Integrating miniaturized and wearable energy storage units with smart responsive functions into multifunctional wearable energy systems is becoming a new growth direction for wearable applications. However, developing a universal, effective, and on-demand strategy towards multifunctional wearable energy systems with a synergistic combination of embodied energy and smart responsive effect is still challenging. Herein, we report an all-3D-printing strategy to manufacture and study multifunctional wearable energy systems, in which exceptional zinc-ion storage capability and smart responsive effect are both embodied synergistically.
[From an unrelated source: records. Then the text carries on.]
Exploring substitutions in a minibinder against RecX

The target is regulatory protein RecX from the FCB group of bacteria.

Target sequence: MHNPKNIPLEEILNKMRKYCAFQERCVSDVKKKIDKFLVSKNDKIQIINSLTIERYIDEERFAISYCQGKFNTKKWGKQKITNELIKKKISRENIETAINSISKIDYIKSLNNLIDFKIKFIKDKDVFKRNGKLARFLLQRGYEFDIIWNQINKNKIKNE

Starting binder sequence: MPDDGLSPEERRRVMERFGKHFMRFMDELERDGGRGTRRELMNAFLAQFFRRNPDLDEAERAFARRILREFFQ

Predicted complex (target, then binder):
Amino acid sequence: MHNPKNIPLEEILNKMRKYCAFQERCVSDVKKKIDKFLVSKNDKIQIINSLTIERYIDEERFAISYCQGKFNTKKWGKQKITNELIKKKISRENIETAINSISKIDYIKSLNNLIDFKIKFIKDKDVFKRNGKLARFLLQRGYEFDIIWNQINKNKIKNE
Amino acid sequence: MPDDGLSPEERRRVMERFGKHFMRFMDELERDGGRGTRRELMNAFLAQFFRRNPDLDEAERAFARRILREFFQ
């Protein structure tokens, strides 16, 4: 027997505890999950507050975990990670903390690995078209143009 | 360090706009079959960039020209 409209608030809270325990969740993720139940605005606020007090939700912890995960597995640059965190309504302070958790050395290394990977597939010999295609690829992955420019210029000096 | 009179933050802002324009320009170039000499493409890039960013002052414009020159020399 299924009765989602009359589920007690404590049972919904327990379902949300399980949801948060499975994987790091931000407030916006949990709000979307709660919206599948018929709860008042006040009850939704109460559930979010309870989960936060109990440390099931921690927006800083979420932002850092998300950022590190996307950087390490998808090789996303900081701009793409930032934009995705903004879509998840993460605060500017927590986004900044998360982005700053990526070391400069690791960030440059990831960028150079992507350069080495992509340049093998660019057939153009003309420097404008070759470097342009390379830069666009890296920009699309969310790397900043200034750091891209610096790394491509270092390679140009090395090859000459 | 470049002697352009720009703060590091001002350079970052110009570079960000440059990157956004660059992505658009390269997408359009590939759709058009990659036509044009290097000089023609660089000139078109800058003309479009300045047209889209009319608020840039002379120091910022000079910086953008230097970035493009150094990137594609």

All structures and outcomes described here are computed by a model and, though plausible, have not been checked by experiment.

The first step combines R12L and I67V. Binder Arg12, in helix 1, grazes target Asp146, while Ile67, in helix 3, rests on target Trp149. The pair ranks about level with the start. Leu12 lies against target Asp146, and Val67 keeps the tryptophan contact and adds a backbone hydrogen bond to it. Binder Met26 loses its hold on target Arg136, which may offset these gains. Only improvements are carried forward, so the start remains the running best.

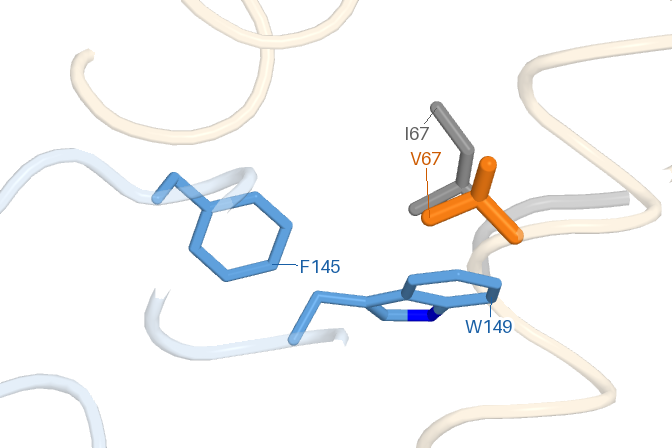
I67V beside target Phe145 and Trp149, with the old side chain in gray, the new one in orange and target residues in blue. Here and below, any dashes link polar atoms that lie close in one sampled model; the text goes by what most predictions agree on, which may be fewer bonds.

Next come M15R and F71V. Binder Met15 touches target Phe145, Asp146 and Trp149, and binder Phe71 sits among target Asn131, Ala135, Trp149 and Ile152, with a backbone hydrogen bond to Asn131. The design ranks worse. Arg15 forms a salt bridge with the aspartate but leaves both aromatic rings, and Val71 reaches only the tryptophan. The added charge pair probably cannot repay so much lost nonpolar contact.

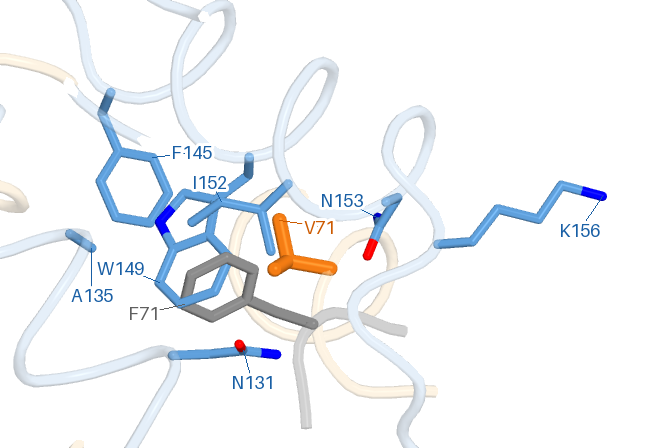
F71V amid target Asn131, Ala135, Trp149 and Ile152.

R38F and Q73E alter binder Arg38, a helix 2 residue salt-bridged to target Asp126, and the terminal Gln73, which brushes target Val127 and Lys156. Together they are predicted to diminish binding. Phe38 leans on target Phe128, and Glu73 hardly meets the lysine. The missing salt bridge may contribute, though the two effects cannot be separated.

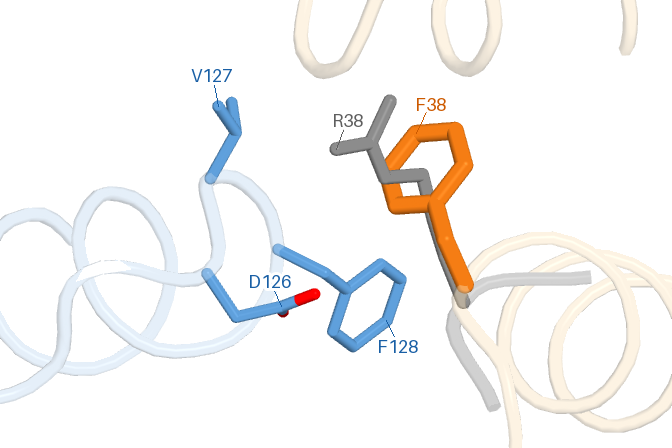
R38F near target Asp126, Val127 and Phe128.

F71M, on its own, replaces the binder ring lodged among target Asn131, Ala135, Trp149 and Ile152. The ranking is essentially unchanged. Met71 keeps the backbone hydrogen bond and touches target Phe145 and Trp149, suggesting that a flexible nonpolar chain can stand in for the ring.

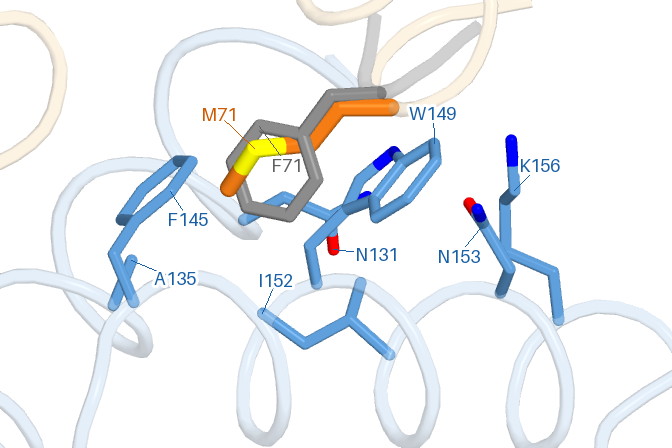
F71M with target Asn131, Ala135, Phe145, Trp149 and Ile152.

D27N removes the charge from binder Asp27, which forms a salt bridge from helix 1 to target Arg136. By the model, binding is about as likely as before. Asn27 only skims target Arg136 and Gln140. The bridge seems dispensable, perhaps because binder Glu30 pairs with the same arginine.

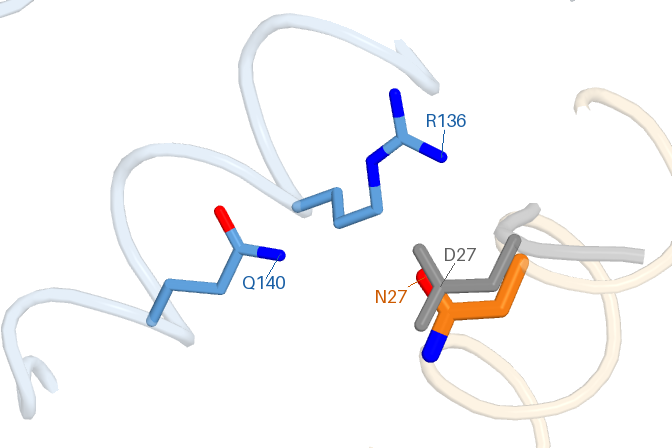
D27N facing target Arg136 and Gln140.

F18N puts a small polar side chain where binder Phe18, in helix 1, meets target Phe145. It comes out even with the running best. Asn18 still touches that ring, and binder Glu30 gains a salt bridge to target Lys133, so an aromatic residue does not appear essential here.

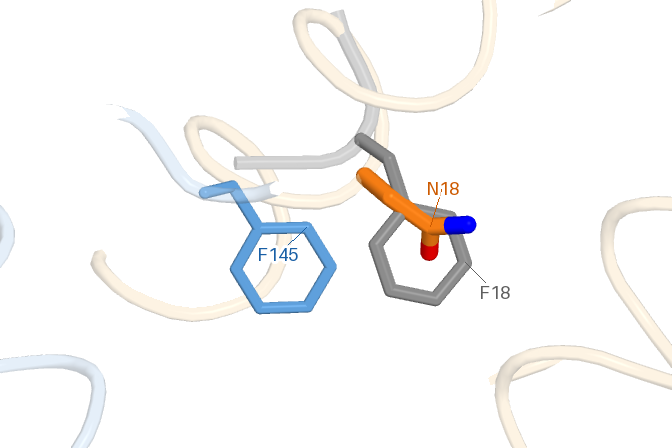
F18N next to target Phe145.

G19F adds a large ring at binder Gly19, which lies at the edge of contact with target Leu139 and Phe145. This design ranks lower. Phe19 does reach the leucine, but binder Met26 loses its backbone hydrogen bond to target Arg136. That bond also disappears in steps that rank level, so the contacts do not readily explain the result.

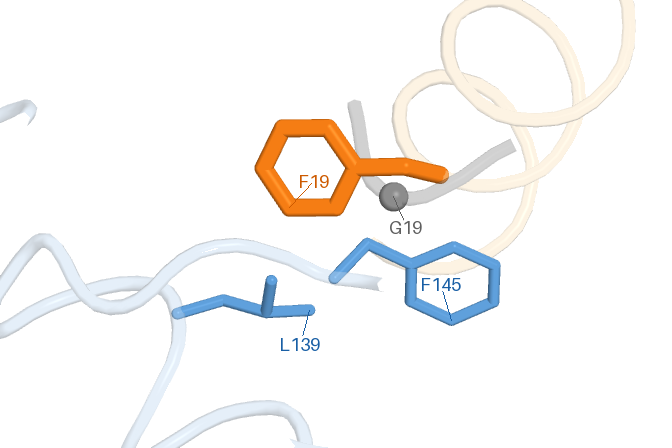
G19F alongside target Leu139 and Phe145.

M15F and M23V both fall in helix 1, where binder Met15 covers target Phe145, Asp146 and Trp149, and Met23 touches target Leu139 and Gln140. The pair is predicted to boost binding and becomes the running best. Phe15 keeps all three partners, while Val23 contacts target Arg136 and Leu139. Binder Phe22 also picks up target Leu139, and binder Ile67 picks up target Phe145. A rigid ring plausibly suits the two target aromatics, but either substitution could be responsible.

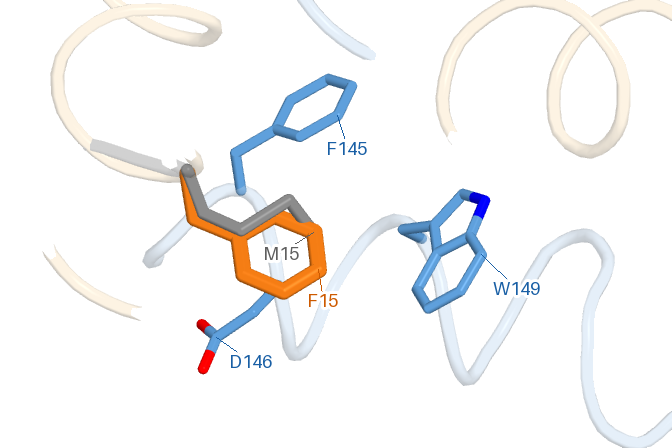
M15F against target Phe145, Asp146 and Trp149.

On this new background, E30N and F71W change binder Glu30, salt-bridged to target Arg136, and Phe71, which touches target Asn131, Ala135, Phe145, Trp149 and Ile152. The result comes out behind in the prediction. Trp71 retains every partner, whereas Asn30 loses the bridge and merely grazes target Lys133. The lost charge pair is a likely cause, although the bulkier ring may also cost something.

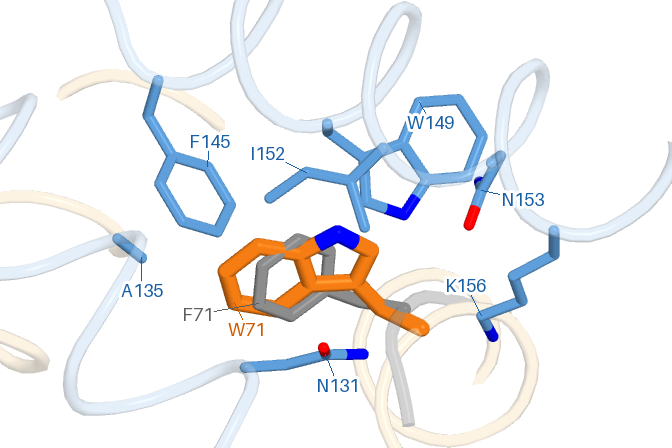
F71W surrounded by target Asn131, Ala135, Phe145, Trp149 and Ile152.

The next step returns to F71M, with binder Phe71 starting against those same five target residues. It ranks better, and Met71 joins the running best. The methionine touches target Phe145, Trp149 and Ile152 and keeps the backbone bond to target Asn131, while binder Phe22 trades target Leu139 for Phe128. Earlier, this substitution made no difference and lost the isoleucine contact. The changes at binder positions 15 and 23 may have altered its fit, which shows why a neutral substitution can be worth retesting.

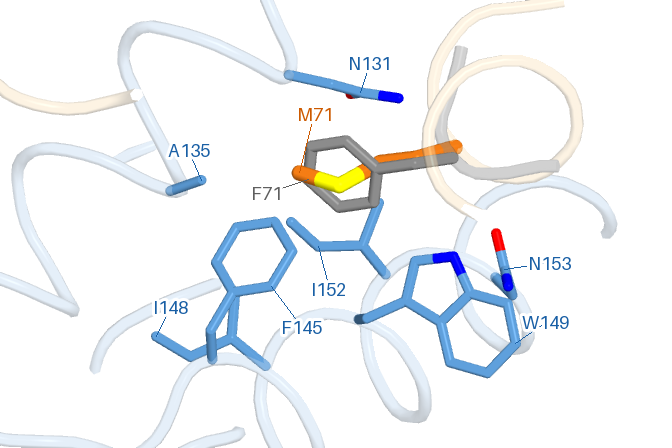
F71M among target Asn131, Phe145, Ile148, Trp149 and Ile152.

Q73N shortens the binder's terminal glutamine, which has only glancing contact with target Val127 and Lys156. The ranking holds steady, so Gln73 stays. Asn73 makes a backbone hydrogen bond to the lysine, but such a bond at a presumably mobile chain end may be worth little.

Rationally tuned in-plane electrodes extruded from 3D printable inks ensure efficient charge transport, thereby leading to exceptional electrochemical behaviors including high device capacitance of 760.0 mF cm−2, moderate operating voltage of 1.8 V, high energy density of 342.0 μWh cm−2, and excellent cycling stability. By further incorporating in-plane zinc-ion storage devices with biocompatible responsive materials through a same approach, sophisticatedly designed all-3D-printed multifunctional wearable energy systems are built and worn as an on-demand "energy ring" for intelligent energy storing/releasing. Reliable energy supplying to wearable electronics is achieved, and a smart shape deformability along with the ON-OFF control to electronic circuit under thermal stimuli is accomplished simultaneously. This work opens up new inspirations towards new-generation smart multifunctional wearable/flexible energy systems.